The differences are purely cultural and arbitrary distinctions. These are necessary in some cultures and belief systems.
Not all cultures or individuals require a distinction between investing or gambling for any reason. Whether that is feelings of personal responsibility, religion, or maintaining respect in their community.
Not all cultures or individuals require a distinction between a negative expected value financial game, and a positive expected value financial game. Gambling is typically considered to be negative expected value financial games, whereas "not-gambling" is typically considered to be positive expected value financial games. Sports betting has been argued to fit somewhere on the positive expected value side, purely for regulatory reasons. Typically these arguments become pedantic and semantical as the root of arguing a distinction is for feelings of personal responsibility, religion, maintaining respect in a community, and for regulatory purposes.
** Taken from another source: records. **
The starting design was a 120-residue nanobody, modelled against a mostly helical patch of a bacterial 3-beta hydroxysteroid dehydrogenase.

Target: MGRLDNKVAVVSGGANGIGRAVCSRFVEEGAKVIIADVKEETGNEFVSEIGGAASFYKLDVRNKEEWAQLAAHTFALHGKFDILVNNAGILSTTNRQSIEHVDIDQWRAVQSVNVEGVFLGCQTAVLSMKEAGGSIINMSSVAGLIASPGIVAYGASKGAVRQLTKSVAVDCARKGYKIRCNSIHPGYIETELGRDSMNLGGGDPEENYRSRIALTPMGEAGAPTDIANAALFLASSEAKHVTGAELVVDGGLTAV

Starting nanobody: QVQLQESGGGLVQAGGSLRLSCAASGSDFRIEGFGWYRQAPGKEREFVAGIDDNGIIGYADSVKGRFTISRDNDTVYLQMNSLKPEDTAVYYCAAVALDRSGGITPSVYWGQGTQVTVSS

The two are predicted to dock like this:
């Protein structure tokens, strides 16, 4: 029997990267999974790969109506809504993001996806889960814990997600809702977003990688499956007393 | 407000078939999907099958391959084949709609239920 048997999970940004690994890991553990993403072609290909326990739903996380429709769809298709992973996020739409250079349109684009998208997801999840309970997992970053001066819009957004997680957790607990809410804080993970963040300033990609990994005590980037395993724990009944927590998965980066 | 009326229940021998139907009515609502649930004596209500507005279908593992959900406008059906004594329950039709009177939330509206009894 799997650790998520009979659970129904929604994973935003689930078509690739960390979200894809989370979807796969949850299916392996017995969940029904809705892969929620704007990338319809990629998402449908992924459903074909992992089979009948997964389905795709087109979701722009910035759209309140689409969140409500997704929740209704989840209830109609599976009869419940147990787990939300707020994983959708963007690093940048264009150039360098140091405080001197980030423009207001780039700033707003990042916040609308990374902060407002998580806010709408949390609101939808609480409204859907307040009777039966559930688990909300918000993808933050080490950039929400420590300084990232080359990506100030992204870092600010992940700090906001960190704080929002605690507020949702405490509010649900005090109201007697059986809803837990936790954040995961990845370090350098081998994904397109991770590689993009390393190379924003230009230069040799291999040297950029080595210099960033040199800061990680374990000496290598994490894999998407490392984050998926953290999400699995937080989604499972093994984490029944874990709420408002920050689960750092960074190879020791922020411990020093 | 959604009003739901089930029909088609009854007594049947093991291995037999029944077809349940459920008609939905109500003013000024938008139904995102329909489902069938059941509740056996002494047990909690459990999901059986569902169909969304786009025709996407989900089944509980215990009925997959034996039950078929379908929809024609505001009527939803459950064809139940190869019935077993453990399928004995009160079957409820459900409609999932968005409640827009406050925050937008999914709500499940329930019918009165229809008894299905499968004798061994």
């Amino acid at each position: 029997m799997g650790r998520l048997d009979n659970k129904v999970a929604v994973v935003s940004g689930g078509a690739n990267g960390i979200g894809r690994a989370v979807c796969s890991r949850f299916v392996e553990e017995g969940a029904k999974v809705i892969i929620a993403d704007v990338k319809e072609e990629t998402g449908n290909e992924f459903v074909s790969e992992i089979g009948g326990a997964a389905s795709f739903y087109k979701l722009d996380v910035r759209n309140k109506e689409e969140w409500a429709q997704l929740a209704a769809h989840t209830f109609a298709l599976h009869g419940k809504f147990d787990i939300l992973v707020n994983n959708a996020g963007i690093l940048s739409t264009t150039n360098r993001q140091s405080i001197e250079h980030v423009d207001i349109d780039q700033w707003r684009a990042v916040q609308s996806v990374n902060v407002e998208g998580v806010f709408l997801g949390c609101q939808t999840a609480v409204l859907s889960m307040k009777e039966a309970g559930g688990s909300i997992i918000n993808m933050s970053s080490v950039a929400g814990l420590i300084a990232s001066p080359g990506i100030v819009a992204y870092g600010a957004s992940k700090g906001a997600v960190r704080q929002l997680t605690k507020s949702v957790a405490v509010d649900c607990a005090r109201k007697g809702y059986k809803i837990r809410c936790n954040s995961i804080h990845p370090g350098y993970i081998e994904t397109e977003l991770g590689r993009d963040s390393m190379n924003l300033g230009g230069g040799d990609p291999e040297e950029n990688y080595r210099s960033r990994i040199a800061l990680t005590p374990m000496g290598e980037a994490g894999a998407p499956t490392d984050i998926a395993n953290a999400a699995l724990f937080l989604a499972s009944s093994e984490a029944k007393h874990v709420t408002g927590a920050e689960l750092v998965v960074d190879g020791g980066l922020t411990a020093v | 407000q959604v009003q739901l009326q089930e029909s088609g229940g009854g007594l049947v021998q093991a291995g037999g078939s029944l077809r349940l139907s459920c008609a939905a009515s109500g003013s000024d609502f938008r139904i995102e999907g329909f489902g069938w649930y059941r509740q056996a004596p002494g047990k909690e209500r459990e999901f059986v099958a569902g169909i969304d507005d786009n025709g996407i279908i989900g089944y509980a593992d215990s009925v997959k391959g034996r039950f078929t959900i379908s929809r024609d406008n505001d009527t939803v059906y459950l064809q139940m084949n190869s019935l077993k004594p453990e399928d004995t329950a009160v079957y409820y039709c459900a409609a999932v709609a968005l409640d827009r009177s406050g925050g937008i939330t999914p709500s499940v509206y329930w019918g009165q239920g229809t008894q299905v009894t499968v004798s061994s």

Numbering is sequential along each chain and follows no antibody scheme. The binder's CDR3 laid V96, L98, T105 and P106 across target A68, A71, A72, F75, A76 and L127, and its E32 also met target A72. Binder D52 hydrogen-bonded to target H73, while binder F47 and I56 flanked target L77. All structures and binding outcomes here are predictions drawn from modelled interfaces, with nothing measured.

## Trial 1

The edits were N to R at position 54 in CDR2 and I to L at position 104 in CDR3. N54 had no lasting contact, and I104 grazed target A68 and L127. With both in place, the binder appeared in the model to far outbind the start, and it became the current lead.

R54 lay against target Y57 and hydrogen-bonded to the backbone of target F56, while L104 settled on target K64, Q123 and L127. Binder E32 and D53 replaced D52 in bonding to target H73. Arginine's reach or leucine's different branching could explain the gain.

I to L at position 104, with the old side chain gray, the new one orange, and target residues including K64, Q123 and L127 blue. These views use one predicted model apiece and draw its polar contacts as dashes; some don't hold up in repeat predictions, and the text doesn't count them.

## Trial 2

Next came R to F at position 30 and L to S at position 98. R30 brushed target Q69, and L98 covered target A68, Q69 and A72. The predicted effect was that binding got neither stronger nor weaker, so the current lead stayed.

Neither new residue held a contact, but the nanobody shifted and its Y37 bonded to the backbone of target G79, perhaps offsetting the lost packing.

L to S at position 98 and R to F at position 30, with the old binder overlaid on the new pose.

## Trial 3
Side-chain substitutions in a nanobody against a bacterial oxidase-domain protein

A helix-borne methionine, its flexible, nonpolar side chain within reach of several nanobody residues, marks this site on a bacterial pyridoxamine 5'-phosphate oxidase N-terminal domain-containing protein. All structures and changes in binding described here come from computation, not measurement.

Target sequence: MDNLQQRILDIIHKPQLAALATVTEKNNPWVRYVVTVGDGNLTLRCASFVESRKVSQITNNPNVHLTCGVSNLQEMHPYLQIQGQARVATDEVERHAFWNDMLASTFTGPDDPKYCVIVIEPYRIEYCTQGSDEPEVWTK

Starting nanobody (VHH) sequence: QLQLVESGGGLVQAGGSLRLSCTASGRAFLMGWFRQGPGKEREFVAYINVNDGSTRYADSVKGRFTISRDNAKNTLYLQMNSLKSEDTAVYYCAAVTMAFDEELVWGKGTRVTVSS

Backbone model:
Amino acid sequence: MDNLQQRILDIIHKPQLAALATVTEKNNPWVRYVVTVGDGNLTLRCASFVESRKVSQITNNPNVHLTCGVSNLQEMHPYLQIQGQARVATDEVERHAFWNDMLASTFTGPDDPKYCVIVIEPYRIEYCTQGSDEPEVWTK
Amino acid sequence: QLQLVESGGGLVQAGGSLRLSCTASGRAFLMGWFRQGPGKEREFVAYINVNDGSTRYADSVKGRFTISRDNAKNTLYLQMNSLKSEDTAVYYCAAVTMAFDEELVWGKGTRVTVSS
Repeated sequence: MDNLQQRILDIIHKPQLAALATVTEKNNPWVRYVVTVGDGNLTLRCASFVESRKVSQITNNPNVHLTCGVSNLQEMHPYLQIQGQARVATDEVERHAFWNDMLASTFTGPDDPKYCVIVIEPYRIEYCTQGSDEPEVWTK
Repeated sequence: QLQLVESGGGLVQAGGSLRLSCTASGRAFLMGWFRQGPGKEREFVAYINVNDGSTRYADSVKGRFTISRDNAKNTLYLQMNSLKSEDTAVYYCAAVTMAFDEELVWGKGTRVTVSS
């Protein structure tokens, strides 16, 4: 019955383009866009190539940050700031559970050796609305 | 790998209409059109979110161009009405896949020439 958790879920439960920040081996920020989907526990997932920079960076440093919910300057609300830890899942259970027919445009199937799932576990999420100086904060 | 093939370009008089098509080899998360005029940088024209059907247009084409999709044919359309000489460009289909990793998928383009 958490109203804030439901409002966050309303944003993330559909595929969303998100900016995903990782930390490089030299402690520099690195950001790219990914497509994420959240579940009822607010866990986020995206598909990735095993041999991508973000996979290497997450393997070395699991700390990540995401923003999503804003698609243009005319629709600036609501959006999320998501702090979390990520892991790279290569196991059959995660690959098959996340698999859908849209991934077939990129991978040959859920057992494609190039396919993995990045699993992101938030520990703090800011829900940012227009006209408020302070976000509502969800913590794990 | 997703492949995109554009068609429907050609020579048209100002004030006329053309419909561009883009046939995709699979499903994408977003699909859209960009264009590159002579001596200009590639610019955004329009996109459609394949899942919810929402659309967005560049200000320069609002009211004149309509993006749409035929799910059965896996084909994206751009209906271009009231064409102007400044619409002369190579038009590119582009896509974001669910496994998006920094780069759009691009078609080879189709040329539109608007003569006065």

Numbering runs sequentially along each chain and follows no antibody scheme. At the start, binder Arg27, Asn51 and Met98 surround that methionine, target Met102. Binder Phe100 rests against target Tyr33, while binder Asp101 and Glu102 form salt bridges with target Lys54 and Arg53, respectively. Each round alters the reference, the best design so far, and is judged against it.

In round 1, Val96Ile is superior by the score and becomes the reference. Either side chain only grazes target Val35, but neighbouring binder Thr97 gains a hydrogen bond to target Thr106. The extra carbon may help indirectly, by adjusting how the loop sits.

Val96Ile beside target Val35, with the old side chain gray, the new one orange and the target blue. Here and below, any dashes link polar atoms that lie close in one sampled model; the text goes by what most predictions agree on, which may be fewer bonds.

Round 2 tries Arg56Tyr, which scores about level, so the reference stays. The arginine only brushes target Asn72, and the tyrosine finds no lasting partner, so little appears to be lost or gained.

In the United States, uniquely, "gambling" is regulated at the state level and ignored by the Federal government except to restrict banking of gambling services using interstate systems (the internet - as such, online gambling services that are not reliant on licensed banking systems have no prohibitions). While the federal government regulates securities and the derivatives of commodities (but not the trading of spot commodities). This causes the fairly arbitrary cognitive dissonance to be put at the forefront. As any one individual can play any money game at the state level and lose it all, but be presented with a paternal limiting relationship in positive expected value games such as daytrading and investing.
In other countries, these can be the same or different regulatory agencies, at the same level of government. Instead of dual overlapping governments.
But ultimately the venn diagram of financial games significantly overlaps such that it is almost a circle.